• Material for this exercise:

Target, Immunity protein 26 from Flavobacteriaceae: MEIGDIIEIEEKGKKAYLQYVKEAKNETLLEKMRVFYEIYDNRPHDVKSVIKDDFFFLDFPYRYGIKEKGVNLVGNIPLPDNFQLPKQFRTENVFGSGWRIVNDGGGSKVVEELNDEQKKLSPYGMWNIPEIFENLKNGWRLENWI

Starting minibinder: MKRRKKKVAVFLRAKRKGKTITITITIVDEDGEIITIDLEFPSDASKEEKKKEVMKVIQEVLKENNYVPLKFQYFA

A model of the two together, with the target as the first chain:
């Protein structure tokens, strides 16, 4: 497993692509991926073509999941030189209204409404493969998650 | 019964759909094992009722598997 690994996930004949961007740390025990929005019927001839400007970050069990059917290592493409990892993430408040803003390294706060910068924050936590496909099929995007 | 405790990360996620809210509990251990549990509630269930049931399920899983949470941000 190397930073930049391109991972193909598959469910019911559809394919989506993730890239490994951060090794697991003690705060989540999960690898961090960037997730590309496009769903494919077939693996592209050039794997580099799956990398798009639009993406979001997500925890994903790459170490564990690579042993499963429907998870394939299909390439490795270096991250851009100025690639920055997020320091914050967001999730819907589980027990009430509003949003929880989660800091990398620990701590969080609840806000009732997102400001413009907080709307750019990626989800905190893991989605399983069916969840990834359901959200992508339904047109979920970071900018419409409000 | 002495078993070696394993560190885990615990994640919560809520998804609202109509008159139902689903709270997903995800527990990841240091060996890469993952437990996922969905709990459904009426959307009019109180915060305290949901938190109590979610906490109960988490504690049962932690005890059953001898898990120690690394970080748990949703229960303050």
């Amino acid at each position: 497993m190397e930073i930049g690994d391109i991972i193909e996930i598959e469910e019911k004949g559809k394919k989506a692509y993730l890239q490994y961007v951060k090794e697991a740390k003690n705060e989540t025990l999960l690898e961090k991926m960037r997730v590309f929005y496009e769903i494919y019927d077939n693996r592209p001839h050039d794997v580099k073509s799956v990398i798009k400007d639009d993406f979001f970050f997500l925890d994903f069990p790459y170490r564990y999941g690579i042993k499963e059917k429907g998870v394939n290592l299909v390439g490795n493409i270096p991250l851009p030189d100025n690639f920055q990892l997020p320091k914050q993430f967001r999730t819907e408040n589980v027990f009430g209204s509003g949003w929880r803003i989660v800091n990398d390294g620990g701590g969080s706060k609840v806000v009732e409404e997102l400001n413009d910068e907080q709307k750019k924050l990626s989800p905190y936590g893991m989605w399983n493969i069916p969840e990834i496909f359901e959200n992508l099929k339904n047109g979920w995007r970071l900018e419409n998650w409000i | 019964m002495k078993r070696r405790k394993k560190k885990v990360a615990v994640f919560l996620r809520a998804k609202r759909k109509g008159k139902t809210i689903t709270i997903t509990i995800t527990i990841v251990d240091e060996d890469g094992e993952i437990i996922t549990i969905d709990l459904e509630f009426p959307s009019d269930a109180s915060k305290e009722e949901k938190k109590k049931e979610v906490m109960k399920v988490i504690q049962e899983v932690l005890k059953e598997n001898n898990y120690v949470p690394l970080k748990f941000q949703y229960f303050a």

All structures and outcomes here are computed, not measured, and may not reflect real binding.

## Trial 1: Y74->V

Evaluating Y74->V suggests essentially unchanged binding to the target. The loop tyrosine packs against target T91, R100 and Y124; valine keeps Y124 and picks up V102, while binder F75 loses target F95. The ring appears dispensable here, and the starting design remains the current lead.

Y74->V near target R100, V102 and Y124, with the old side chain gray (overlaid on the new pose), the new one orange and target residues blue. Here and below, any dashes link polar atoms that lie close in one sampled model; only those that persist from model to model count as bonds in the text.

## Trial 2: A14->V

• Aim of the task: The lines from the beginning of the records through the line containing "structure tokens, strides" should be reproduced exactly. Include nothing else.

• Result for this task:
Target, Immunity protein 26 from Flavobacteriaceae: MEIGDIIEIEEKGKKAYLQYVKEAKNETLLEKMRVFYEIYDNRPHDVKSVIKDDFFFLDFPYRYGIKEKGVNLVGNIPLPDNFQLPKQFRTENVFGSGWRIVNDGGGSKVVEELNDEQKKLSPYGMWNIPEIFENLKNGWRLENWI

Starting minibinder: MKRRKKKVAVFLRAKRKGKTITITITIVDEDGEIITIDLEFPSDASKEEKKKEVMKVIQEVLKENNYVPLKFQYFA

A model of the two together, with the target as the first chain:
């Protein structure tokens, strides 16, 4: 497993692509991926073509999941030189209204409404493969998650 | 019964759909094992009722598997 690994996930004949961007740390025990929005019927001839400007970050069990059917290592493409990892993430408040803003390294706060910068924050936590496909099929995007 | 405790990360996620809210509990251990549990509630269930049931399920899983949470941000 190397930073930049391109991972193909598959469910019911559809394919989506993730890239490994951060090794697991003690705060989540999960690898961090960037997730590309496009769903494919077939693996592209050039794997580099799956990398798009639009993406979001997500925890994903790459170490564990690579042993499963429907998870394939299909390439490795270096991250851009100025690639920055997020320091914050967001999730819907589980027990009430509003949003929880989660800091990398620990701590969080609840806000009732997102400001413009907080709307750019990626989800905190893991989605399983069916969840990834359901959200992508339904047109979920970071900018419409409000 | 002495078993070696394993560190885990615990994640919560809520998804609202109509008159139902689903709270997903995800527990990841240091060996890469993952437990996922969905709990459904009426959307009019109180915060305290949901938190109590979610906490109960988490504690049962932690005890059953001898898990120690690394970080748990949703229960303050």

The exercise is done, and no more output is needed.